Oral, pharyngeal and esophageal cancers are 3 of the 5 most common cancer sites in Indian men. To assess the effect of different patterns of smoking, chewing and alcohol drinking in the development of the above 3 neoplasms and to determine the interaction among these habits, we conducted a case-control study in Chennai and Trivandrum, South India. The cases included 1,563 oral, 636 pharyngeal and 566 esophageal male cancer patients who were compared with 1,711 male disease controls from the 2 centers as well as 1,927 male healthy hospital visitors from Chennai. We observed a significant dose-response relationship for duration and amount of consumption of the 3 habits with the development of the 3 neoplasms. Tobacco chewing emerged as the strongest risk factor for oral cancer, with the highest odds ratio (OR) for chewing products containing tobacco of 5.05 [95% confidence internal (CI) 4.26-5.97]. The strongest risk factor for pharyngeal and esophageal cancers was tobacco smoking, with ORs of 4.00 (95% CI 3.07-5.22) and 2.83 (95% CI 2.18-3.66) in current smokers, respectively. An independent increase in risk was observed for each habit in the absence of the other 2. For example, the OR of oral cancers for alcohol drinking in never smokers and never chewers was 2.56 (95% CI 1.42-4.64) and that of esophageal cancers was 3.41 (95% CI 1.46-7.99). Furthermore, significant decreases in risks for all 3 cancer sites were observed in subjects who quit smoking even among those who had quit smoking 2-4 years before the interview.
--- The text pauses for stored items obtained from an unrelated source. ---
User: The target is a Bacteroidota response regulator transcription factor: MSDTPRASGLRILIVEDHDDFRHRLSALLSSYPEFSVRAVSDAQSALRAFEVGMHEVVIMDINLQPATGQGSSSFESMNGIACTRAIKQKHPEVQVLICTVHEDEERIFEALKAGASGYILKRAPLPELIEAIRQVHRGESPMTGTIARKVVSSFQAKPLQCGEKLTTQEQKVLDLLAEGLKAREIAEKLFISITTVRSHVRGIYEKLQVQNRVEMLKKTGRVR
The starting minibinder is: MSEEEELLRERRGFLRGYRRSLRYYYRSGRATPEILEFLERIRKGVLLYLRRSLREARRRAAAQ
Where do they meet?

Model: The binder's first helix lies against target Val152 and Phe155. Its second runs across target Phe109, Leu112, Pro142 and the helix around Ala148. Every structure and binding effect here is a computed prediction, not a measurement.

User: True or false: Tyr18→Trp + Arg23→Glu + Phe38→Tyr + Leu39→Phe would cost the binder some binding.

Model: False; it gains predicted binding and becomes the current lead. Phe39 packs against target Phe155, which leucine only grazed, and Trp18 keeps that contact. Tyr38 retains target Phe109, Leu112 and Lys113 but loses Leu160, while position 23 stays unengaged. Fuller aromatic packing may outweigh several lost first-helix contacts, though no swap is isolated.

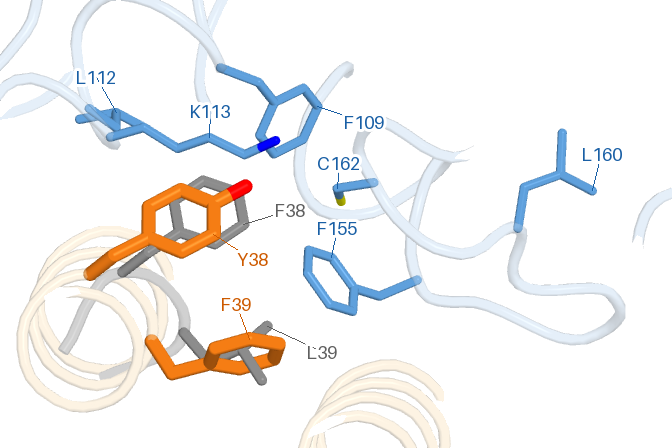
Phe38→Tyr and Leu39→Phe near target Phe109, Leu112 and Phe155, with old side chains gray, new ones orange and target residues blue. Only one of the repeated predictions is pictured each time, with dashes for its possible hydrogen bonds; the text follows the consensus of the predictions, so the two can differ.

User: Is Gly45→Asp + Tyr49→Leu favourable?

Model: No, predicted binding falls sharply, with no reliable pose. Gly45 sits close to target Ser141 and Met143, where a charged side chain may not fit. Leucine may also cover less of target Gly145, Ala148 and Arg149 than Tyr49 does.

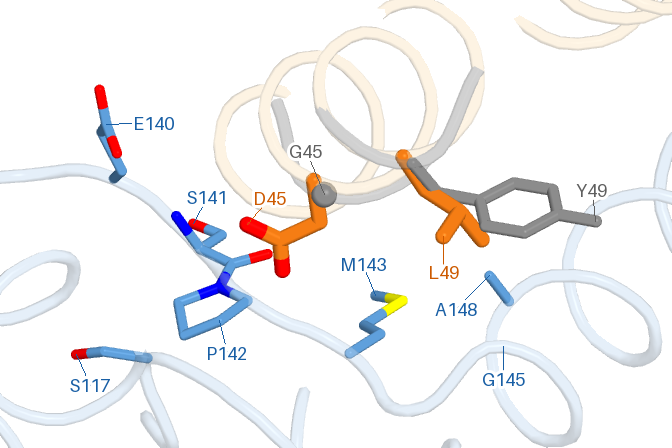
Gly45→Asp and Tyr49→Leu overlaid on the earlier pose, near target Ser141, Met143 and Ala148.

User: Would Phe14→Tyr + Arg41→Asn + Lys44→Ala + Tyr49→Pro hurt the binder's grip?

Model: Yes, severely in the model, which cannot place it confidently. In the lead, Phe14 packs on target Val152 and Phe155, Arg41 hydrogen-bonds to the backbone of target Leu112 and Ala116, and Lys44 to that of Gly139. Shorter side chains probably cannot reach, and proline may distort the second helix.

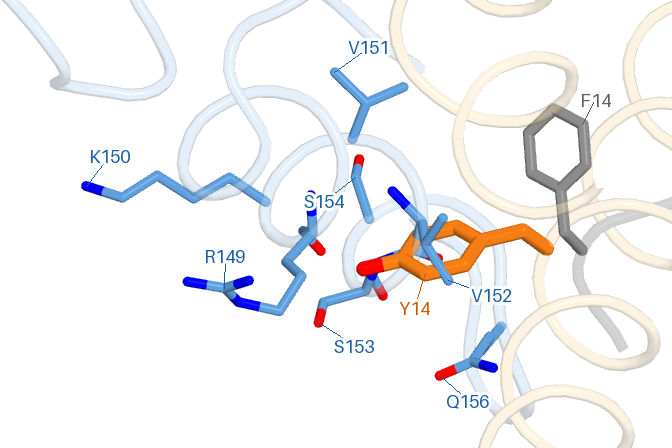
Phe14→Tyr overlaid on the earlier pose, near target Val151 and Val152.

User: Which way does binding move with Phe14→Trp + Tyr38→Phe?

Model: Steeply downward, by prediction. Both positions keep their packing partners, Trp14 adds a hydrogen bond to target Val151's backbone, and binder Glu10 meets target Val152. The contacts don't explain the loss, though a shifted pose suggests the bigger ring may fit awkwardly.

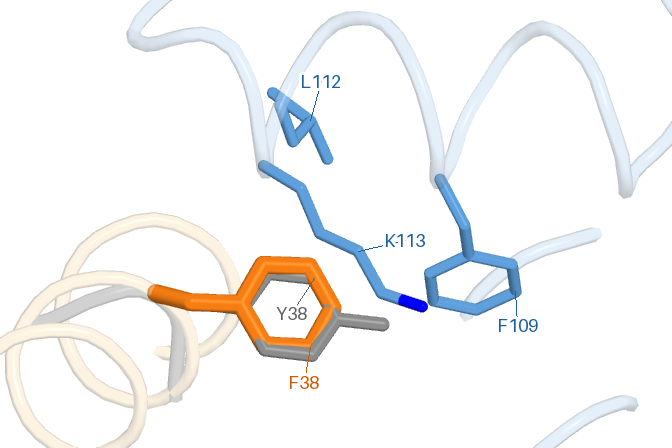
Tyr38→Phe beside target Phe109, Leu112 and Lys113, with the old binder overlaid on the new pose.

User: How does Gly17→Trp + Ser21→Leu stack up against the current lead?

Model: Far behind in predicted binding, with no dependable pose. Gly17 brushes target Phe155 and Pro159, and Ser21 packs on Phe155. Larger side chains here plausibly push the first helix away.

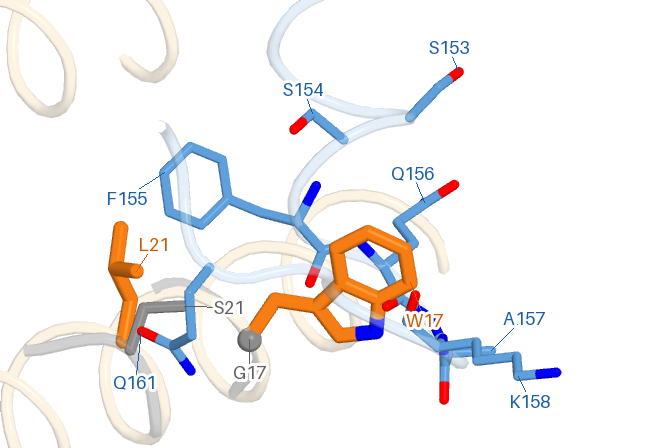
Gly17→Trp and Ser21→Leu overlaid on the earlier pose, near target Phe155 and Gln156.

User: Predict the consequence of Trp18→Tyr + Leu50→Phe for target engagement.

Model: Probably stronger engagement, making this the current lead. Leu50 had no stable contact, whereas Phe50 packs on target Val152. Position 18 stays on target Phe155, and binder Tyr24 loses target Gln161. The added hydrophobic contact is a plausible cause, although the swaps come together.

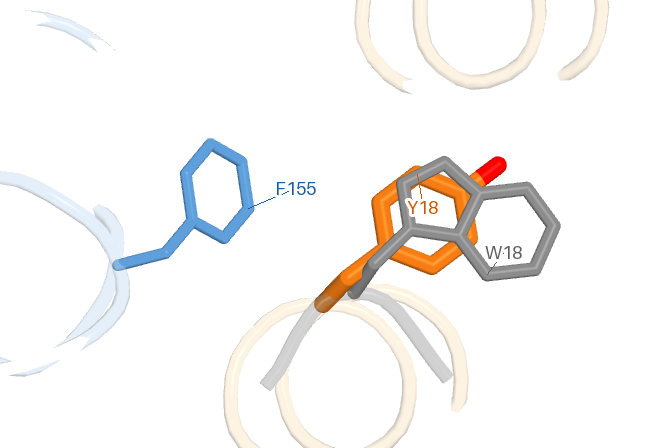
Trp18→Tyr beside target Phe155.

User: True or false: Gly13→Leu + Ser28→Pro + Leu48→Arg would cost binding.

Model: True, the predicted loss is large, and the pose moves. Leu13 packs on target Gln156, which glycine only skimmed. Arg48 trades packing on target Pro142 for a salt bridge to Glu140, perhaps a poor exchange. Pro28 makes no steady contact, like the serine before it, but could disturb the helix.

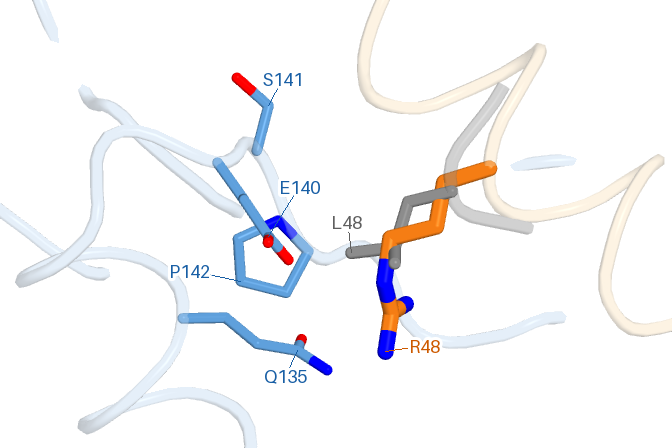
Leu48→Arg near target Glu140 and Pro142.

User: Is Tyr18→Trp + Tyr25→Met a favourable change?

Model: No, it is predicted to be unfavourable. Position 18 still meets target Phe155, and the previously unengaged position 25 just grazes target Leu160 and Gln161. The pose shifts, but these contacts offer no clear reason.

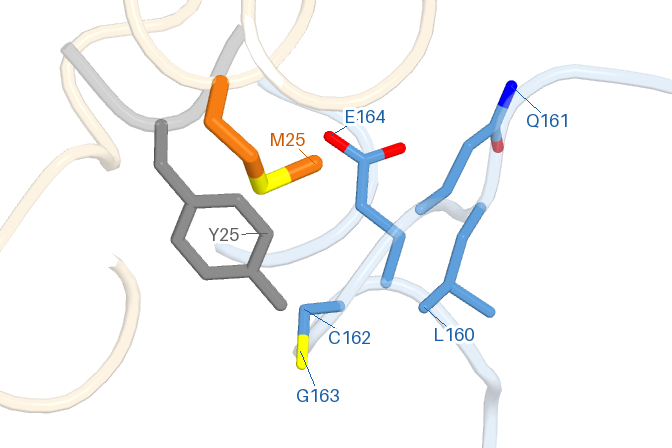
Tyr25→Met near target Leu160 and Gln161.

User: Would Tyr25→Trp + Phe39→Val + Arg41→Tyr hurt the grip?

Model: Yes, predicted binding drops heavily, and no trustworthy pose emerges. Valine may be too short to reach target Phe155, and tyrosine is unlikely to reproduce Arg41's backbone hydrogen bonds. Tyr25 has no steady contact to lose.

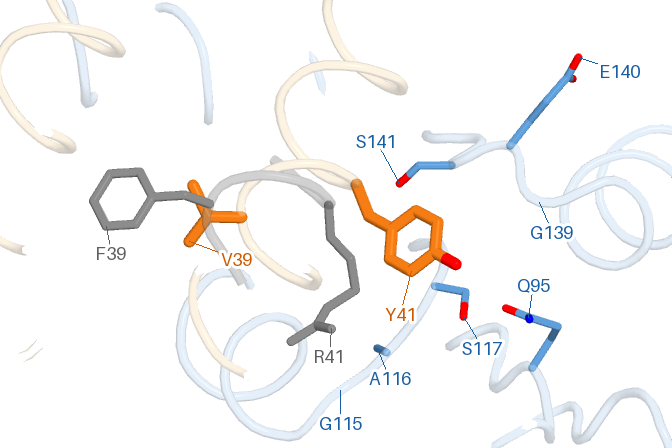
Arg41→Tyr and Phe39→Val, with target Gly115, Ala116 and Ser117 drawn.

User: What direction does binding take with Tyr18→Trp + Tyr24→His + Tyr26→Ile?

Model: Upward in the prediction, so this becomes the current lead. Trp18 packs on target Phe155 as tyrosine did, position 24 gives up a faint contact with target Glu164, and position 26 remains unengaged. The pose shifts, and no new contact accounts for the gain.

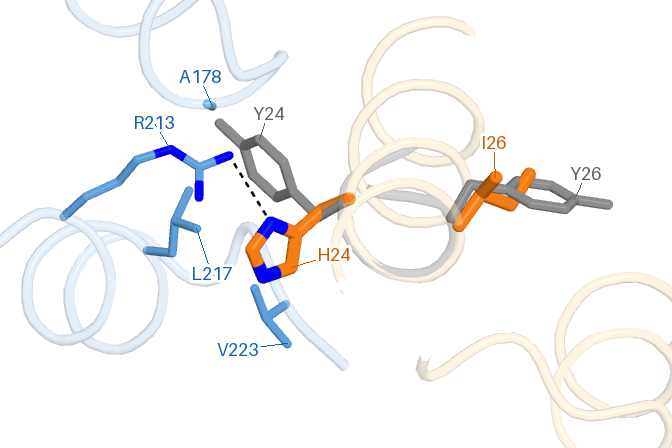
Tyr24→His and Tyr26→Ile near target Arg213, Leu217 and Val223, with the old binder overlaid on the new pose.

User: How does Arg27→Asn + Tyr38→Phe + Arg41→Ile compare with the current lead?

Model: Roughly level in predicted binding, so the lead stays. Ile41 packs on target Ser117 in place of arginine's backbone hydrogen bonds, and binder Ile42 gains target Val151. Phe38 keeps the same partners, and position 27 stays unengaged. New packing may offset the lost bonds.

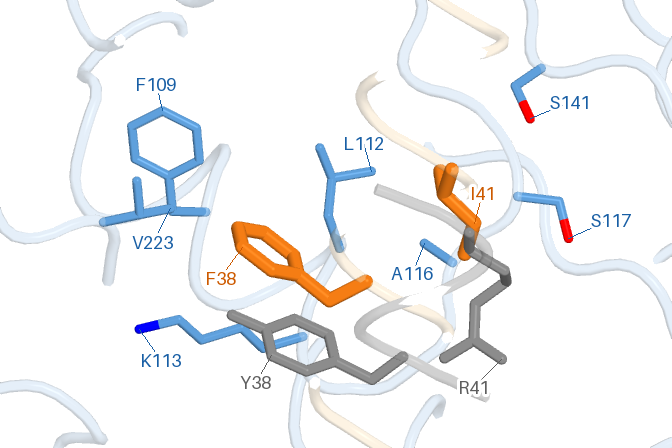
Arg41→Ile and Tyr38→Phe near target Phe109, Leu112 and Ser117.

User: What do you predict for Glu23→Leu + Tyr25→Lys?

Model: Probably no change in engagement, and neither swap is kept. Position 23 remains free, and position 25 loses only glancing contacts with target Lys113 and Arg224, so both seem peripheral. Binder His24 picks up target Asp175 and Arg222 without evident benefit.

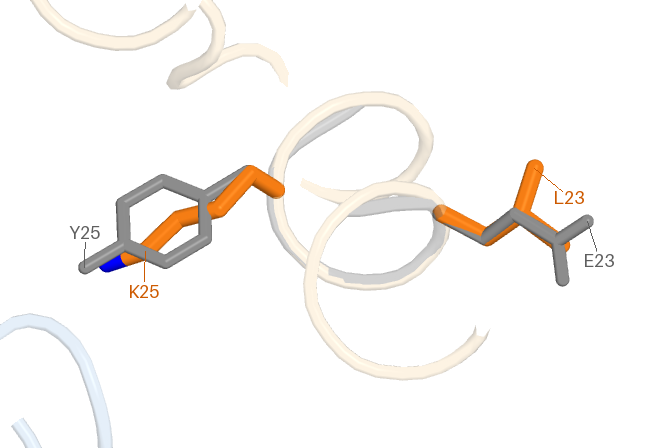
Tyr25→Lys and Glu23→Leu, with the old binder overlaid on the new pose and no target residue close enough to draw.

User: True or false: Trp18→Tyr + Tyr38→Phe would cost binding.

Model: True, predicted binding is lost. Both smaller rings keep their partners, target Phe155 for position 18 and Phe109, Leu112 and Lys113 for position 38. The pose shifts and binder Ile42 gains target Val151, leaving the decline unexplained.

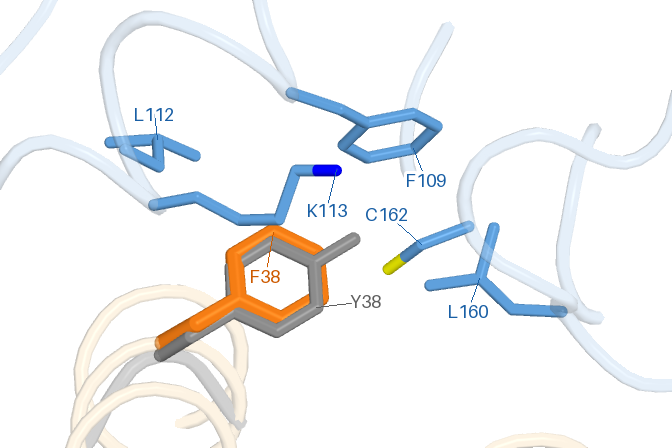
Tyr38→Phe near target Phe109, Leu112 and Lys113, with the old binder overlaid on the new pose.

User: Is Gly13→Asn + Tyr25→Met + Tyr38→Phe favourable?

口腔癌、咽癌和食管癌是印度男性中最常见的5种癌症部位中的3种。为了评估不同吸烟、咀嚼和饮酒方式对上述3种肿瘤发生的影响,并确定这些习惯之间的相互作用,我们在印度南部的钦奈和特里凡得琅进行了一项病例对照研究。病例包括1563例口腔癌男性患者、636例咽癌男性患者和566例食管癌男性患者,他们与来自这两个中心的1711名男性疾病对照者以及来自钦奈的1927名男性健康医院访客进行了比较。我们观察到这3种习惯的持续时间和消费量与这3种肿瘤的发生之间存在显著的剂量反应关系。咀嚼烟草成为口腔癌最强的危险因素,含烟草咀嚼产品的最高比值比(OR)为5.05[95%置信区间(CI)4.26 - 5.97]。咽癌和食管癌最强的危险因素是吸烟,当前吸烟者中咽癌和食管癌的OR分别为4.00(95% CI 3.07 - 5.22)和2.83(95% CI 2.18 - 3.66)。在不存在其他两种习惯的情况下,每种习惯的风险都有独立增加。例如,从不吸烟且从不咀嚼烟草者饮酒患口腔癌的OR为2.56(95% CI 1.42 - 4.64),患食管癌的OR为3.41(95% CI 1.46 - 7.99)。此外,即使在访谈前2 - 4年就已戒烟的受试者中,也观察到所有3个癌症部位的风险显著降低。